Si tratterebbe di un incentivo che serve a coprire le spese dei dipendenti che adottano modalità di lavoro agile: cibo, bollette di luce e gas, connessione internet e, forse, anche l’affitto di postazioni in spazi di coworking. Ma c’è un vincolo per l’ottenimento del bonus: l’indennità sarà corrisposta soltanto a quei lavoratori che raggiungeranno, da remoto, i risultati preindicati. Gli statali meno performanti, invece, resteranno a secco. Attualmente, in Italia ci sono 3,2 milioni di dipendenti della pubblica amministrazione, con un’età media di 50,7 anni. Solo il 3% di loro ha meno di 30 anni, e ciò rende più complicata l’adozione di modalità di lavoro sconosciute a chi non rientra tra i cosiddetti nativi digitali. Ad ogni modo, nei nuovi contratti per il pubblico impiego, dovrebbero essere previste due categorie di lavoratori: gli smart worker che opereranno in regime di orario fisso – e godranno degli stessi diritti dei lavoratori in presenza – e quella degli statali in lavoro agile che avranno come unico limite quello di rispettare una fascia oraria di operatività. Per questa seconda categoria, il trattamento accessorio potrà essere riscosso integralmente soltanto se la produttività attesa trovi riscontro nelle prestazioni del dipendente.

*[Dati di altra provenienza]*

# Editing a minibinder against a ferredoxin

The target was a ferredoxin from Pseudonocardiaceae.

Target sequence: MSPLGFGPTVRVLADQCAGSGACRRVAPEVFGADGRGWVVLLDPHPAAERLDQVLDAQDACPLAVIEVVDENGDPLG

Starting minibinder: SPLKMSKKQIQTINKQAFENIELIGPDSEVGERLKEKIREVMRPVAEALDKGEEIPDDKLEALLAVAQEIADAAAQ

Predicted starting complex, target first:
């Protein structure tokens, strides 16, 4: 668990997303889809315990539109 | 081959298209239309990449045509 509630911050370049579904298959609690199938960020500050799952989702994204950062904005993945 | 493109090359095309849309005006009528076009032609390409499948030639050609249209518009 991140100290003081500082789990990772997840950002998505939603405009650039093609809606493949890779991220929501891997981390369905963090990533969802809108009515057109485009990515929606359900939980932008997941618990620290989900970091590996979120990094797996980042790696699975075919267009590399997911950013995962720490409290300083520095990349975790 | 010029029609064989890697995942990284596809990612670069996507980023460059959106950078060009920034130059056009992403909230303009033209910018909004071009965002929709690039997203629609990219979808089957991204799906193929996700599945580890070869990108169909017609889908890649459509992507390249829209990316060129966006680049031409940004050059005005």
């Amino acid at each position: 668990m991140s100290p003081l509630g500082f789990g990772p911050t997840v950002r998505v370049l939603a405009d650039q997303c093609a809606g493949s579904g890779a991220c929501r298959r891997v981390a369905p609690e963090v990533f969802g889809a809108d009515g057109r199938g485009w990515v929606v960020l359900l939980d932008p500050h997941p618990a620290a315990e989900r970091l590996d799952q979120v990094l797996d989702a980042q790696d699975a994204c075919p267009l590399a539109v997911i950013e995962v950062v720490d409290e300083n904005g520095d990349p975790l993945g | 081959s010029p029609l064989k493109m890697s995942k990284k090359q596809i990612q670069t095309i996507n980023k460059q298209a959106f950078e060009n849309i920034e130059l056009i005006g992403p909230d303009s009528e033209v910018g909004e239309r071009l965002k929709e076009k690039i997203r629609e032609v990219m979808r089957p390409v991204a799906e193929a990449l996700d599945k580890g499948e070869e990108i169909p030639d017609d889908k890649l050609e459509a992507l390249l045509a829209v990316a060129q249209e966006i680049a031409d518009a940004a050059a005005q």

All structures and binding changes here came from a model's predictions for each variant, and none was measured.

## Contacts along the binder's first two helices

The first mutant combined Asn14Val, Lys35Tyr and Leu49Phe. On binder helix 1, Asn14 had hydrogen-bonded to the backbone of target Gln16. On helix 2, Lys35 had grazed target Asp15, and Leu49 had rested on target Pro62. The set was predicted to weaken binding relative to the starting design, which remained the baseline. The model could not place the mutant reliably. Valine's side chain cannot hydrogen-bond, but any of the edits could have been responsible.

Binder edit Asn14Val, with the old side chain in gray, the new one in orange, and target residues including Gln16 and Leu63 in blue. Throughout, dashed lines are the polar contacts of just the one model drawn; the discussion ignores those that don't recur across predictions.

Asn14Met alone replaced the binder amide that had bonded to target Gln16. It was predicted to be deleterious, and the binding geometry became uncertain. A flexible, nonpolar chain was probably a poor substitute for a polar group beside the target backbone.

L’idea, che può sembrare vessatoria, in realtà nasce dal bisogno di stimolare gli statali che lavorano da casa affinché l’utenza – cittadini e imprese – riceva un servizio di qualità. E non sia penalizzata dal fatto che il proprio interlocutore si trovi a casa e non in ufficio. Il trattamento accessorio, tuttavia, dovrebbe essere di entità ridotta rispetto a chi si reca al lavoro in sede. E questo perché si terrebbe in considerazione il fatto che gli smart worker risparmiano sul lato dei trasporti. Ma quanti saranno i lavoratori agili della pubblica amministrazione che, superata la fase pandemica, resteranno in smart working? Secondo le stime dell’osservatorio del Politecnico di Milano, circa 700mila dipendenti. Per i quali, i sindacati, sono in stato di allerta. Il timore è che gli smart worker statali possano essere troppo penalizzati nel trattamento economico rispetto ai colleghi che lavorano in sede.